▶ Work request
Among the entries below, count the lines containing the string "carried". Only the count is needed.
------------------------------------------------------------
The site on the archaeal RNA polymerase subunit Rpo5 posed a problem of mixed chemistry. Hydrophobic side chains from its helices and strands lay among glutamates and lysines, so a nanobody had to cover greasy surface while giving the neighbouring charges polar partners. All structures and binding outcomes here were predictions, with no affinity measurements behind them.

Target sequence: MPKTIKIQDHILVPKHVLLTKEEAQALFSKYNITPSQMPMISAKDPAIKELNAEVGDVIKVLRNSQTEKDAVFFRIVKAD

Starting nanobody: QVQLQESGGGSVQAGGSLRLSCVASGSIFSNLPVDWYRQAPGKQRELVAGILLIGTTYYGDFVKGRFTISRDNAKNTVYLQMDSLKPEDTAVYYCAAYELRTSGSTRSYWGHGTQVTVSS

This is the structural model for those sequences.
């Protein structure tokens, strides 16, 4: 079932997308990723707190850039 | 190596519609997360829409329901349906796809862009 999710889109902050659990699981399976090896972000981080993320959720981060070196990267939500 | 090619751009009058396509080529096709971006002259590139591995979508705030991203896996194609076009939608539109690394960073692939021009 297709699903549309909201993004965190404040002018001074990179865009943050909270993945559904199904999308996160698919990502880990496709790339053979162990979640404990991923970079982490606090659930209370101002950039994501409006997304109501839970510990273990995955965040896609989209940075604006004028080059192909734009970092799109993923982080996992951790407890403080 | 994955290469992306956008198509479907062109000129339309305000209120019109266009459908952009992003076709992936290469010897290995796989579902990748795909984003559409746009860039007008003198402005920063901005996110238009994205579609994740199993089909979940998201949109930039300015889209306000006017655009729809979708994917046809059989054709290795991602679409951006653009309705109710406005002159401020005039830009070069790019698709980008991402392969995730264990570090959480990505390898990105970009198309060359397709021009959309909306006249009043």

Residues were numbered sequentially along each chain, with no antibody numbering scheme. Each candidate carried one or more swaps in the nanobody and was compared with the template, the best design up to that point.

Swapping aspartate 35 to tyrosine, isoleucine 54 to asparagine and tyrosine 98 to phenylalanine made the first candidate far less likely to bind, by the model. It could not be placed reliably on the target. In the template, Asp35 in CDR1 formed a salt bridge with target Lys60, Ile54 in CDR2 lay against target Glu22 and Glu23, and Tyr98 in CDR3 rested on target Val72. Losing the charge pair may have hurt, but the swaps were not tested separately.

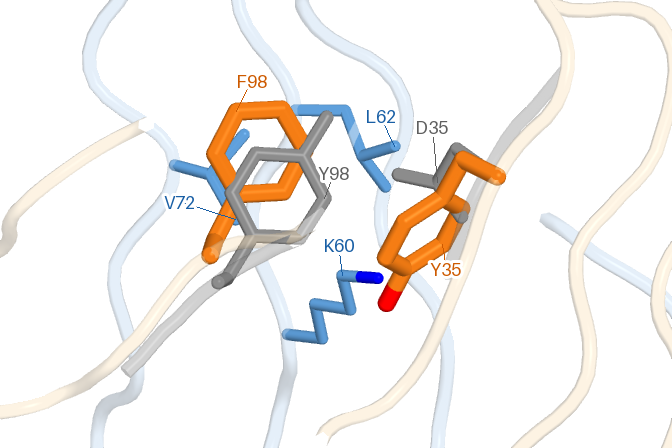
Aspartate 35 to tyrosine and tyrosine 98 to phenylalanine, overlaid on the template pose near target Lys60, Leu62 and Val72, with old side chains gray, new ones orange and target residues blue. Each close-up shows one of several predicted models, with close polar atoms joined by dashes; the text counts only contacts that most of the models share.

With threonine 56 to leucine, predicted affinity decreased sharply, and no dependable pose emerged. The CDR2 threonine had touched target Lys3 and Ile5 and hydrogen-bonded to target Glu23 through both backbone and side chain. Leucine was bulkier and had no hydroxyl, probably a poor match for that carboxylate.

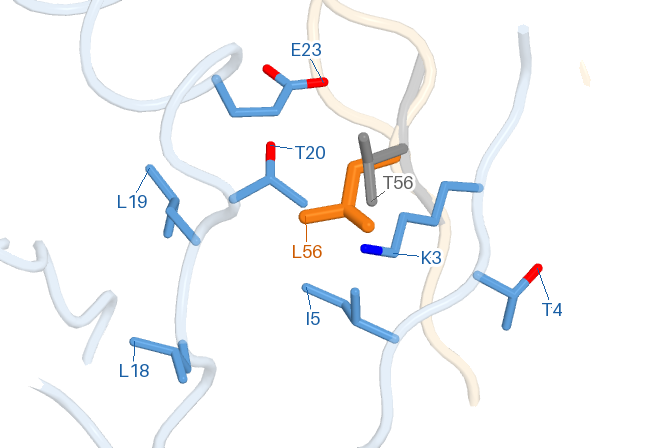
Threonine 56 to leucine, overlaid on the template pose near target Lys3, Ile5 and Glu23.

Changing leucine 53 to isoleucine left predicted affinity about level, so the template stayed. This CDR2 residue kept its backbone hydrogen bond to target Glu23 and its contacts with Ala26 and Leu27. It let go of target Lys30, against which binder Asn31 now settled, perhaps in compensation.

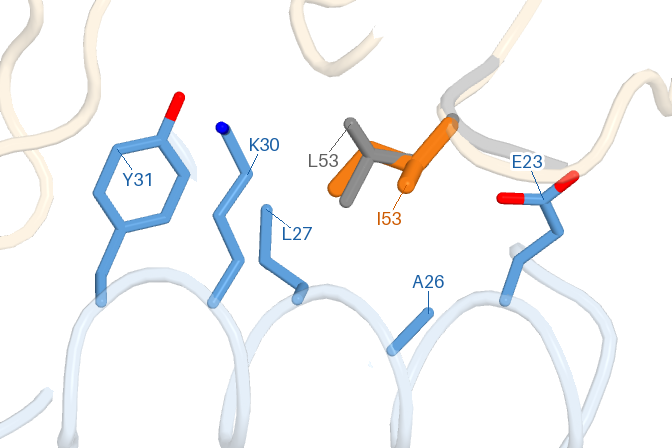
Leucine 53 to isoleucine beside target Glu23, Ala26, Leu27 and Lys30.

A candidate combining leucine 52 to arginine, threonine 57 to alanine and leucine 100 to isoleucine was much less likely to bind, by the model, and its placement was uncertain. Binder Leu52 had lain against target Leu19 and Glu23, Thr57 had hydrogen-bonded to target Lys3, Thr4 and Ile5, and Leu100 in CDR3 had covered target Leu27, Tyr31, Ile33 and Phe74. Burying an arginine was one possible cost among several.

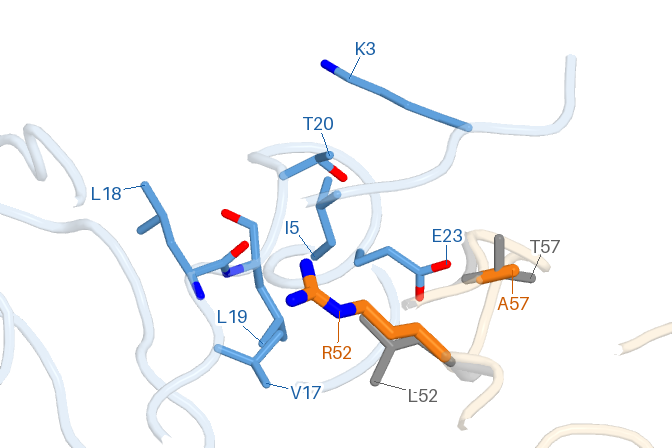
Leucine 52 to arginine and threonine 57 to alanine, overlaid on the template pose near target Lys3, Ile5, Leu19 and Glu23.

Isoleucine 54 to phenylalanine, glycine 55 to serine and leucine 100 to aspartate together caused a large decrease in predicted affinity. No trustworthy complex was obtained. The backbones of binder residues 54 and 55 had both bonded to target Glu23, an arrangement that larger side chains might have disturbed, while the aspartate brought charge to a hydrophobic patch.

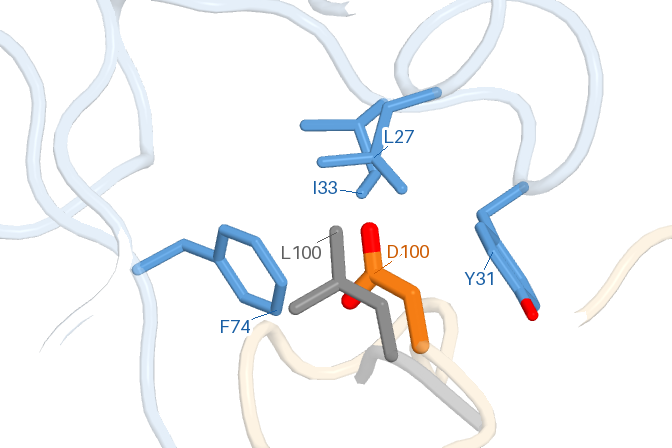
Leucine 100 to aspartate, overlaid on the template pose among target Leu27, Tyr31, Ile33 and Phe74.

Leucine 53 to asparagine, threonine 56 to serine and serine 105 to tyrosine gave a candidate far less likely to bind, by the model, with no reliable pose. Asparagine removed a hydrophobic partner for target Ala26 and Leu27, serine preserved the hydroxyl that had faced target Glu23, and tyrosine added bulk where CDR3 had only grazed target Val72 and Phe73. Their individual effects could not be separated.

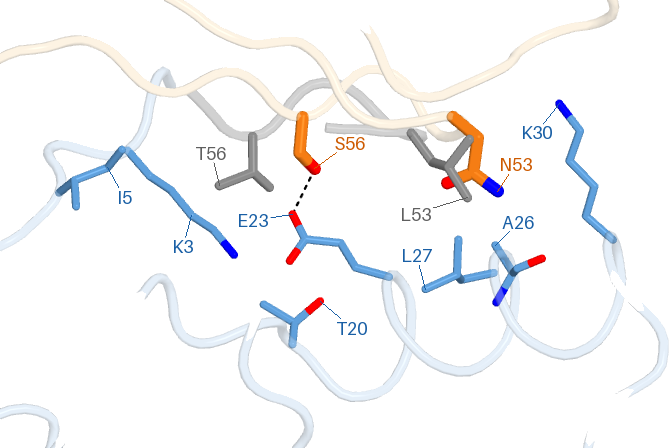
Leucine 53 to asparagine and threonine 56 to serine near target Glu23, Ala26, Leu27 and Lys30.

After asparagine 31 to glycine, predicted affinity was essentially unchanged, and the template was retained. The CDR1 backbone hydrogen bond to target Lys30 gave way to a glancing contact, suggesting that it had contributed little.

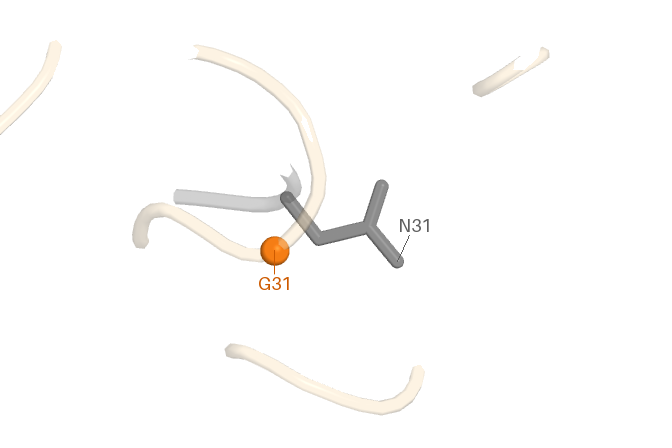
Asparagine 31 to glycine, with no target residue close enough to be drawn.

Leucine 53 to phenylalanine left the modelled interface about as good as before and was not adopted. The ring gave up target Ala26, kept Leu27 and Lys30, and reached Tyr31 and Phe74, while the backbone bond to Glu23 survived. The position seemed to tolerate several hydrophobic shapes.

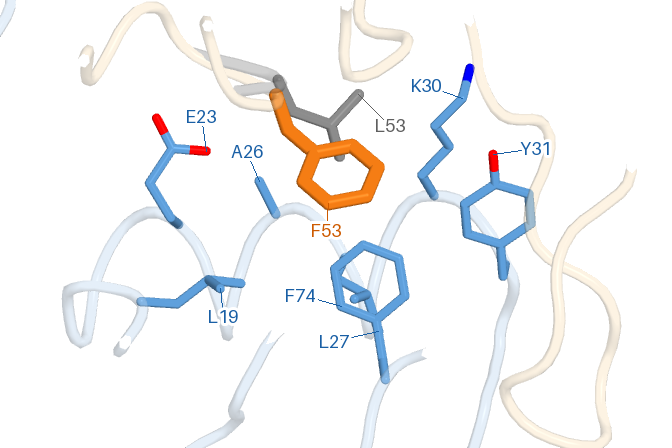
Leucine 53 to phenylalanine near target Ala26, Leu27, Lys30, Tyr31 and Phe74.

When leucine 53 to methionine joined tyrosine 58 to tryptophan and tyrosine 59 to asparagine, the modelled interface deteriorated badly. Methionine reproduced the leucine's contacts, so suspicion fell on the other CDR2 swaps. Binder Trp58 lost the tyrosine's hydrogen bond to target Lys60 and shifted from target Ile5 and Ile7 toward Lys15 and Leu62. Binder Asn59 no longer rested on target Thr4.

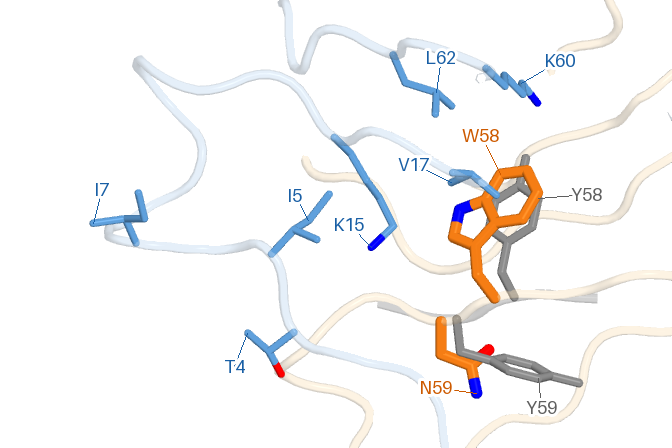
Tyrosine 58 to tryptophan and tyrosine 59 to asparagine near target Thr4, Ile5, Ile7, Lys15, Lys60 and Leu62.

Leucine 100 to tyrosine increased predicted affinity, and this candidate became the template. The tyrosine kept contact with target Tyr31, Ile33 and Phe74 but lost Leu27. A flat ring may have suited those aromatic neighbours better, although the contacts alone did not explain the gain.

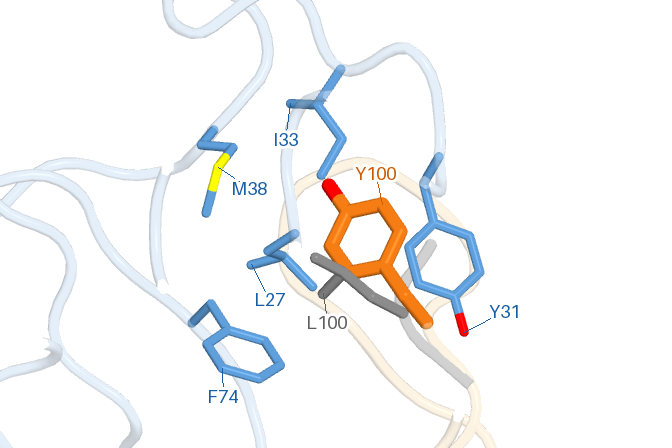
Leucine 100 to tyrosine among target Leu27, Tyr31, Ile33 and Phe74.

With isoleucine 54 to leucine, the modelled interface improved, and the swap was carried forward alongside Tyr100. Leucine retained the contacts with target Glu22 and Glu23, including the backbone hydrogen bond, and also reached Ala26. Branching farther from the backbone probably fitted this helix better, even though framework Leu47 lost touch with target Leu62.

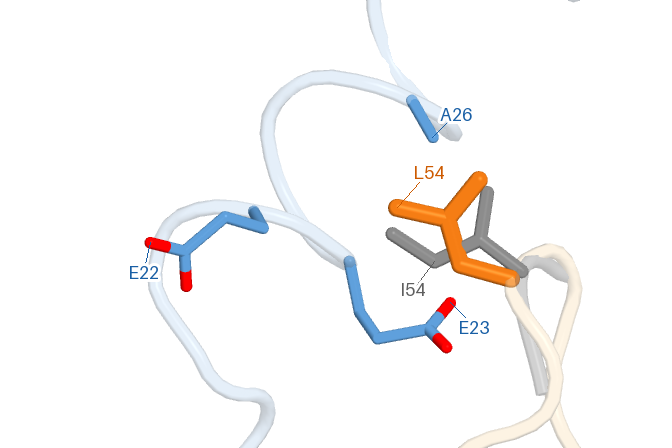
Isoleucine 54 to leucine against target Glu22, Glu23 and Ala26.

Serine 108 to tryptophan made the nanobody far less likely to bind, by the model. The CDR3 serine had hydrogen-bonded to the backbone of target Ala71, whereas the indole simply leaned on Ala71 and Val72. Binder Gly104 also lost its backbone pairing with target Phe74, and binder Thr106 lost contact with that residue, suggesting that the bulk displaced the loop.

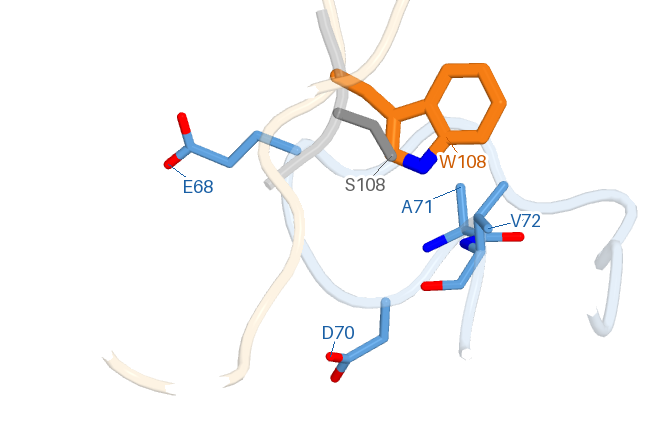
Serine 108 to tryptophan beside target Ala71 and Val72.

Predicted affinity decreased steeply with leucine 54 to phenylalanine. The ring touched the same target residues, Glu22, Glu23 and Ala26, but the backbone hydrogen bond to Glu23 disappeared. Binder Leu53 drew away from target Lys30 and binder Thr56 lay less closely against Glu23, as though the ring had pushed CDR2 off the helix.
------------------------------------------------------------
▶ Result
2